El informe revela que la debilidad abarca a gran parte del entramado industrial. Los Bienes de Capital experimentaron una caída interanual del 9,5%, mientras que Maquinaria Agrícola descendió un 7,7%. Otros segmentos también mostraron contracciones, como Equipos y Aparatos Eléctricos (-4,3%), Equipamiento Médico (-3,9%), Carrocerías y Remolques (-3,4%), Otros Productos de Metal (-1,7%) y Fundición (-1,5%).
El único rubro que presentó un avance en comparación con el indicador anterior fue Autopartes, con un aumento del 1,9%. Sin embargo, este incremento no es suficiente para considerar una recuperación, dado que el sector acumula una reducción del 3,1% en los últimos seis meses.
La baja en la demanda de las distintas cadenas de valor también es notable. En este sentido, todas las categorías reportaron resultados negativos por segundo mes consecutivo: Consumo Final disminuyó un 9,6%, Construcción un 8,2%, y Agrícola un 7,9%, entre otros sectores que también se vieron perjudicados.
El panorama negativo se extendió a las principales provincias metalúrgicas. Córdoba lideró las caídas con un retroceso del 7,9%, seguida por Buenos Aires con una baja del 5,8%. Mendoza, Entre Ríos y Santa Fe también registraron caídas significativas.
En Córdoba, la disminución estuvo relacionada principalmente con el rendimiento de maquinaria agrícola y autopartes, mientras que en Buenos Aires, las mayores caídas se concentraron en bienes de capital y equipamiento médico. En Mendoza y Entre Ríos, el descenso en bienes de capital fue determinante.
Las proyecciones empresariales no son alentadoras, ya que siete de cada diez empresas consultadas por ADIMRA no anticipan cambios en su nivel de producción en el corto plazo.
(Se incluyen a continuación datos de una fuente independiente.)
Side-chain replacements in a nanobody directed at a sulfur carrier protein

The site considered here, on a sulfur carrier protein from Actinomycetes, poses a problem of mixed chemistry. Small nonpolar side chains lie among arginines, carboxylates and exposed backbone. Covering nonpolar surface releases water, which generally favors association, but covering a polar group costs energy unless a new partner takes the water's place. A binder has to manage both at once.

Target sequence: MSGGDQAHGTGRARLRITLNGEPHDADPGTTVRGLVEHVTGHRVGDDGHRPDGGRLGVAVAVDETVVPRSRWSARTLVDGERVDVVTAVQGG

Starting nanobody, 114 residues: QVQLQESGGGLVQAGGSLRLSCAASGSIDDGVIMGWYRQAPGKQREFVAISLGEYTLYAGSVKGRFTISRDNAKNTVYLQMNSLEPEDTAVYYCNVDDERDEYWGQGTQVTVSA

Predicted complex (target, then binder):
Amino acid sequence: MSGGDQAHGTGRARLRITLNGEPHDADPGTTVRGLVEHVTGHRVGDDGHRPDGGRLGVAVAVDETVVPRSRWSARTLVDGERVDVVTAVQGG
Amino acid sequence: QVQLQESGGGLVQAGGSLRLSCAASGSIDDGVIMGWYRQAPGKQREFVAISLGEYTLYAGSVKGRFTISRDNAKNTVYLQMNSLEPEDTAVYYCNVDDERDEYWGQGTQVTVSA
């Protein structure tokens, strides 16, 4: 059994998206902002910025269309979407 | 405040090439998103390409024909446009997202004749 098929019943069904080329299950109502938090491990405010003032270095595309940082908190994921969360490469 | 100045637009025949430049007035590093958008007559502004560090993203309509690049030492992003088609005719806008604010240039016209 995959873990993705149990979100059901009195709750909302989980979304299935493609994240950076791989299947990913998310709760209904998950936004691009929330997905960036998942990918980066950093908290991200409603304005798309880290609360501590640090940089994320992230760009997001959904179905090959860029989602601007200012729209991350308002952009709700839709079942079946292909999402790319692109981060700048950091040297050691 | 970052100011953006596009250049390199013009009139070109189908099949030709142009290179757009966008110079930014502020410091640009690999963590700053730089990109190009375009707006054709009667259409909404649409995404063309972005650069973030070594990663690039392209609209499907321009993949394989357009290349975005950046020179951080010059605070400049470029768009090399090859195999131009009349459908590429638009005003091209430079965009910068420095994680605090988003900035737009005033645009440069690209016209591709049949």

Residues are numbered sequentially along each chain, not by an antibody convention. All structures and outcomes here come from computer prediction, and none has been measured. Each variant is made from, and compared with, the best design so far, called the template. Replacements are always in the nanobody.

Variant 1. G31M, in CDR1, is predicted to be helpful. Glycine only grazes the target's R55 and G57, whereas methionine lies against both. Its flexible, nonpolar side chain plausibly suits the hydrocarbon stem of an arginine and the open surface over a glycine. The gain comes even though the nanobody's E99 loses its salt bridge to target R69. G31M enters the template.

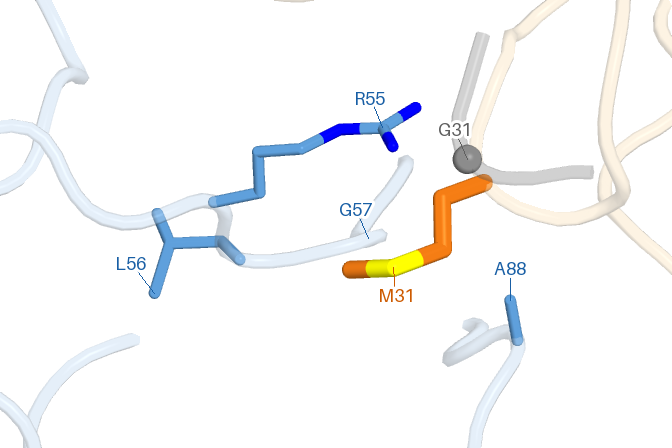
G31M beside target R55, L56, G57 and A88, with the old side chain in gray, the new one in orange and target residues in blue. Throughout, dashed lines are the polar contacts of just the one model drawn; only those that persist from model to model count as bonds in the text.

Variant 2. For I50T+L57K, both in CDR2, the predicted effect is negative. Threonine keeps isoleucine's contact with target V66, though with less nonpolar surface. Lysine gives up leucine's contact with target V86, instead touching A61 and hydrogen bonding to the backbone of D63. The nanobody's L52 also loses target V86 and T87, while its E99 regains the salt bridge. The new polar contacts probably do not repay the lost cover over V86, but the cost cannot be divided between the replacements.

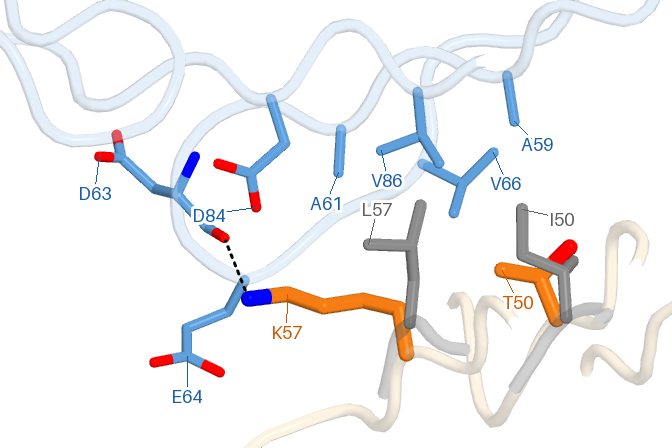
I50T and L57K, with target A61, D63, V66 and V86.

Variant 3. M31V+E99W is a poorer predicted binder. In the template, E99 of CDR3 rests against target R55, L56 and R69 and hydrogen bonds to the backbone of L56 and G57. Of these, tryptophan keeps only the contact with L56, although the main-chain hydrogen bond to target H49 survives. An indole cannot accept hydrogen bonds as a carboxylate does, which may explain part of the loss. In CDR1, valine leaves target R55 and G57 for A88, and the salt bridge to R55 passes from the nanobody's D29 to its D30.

Esto refleja una actitud de cautela ante la persistente debilidad de la demanda interna.
El presidente de ADIMRA, Elio Del Re, manifestó que la producción metalúrgica continúa estancada con niveles de productividad históricamente bajos. Expresó que la continua retracción del mercado y la baja demanda impactan en todos los sectores productivos, dificultando la operación de muchas empresas.
En este contexto, Del Re enfatizó la urgencia de implementar herramientas que fomenten la inversión y aseguren el empleo en el sector industrial. También se evidencian signos negativos en el mercado laboral, dado que el empleo registrado en las empresas metalúrgicas cayó un 2,2% interanual y un 0,2% en comparación con el mes anterior.
De esta manera, el sector encamina la segunda mitad del año con una combinación compleja de factores adversos: producción en descenso, capacidad instalada en mínimos históricos, empleo en baja y expectativas empresariales que no vislumbran una pronta recuperación.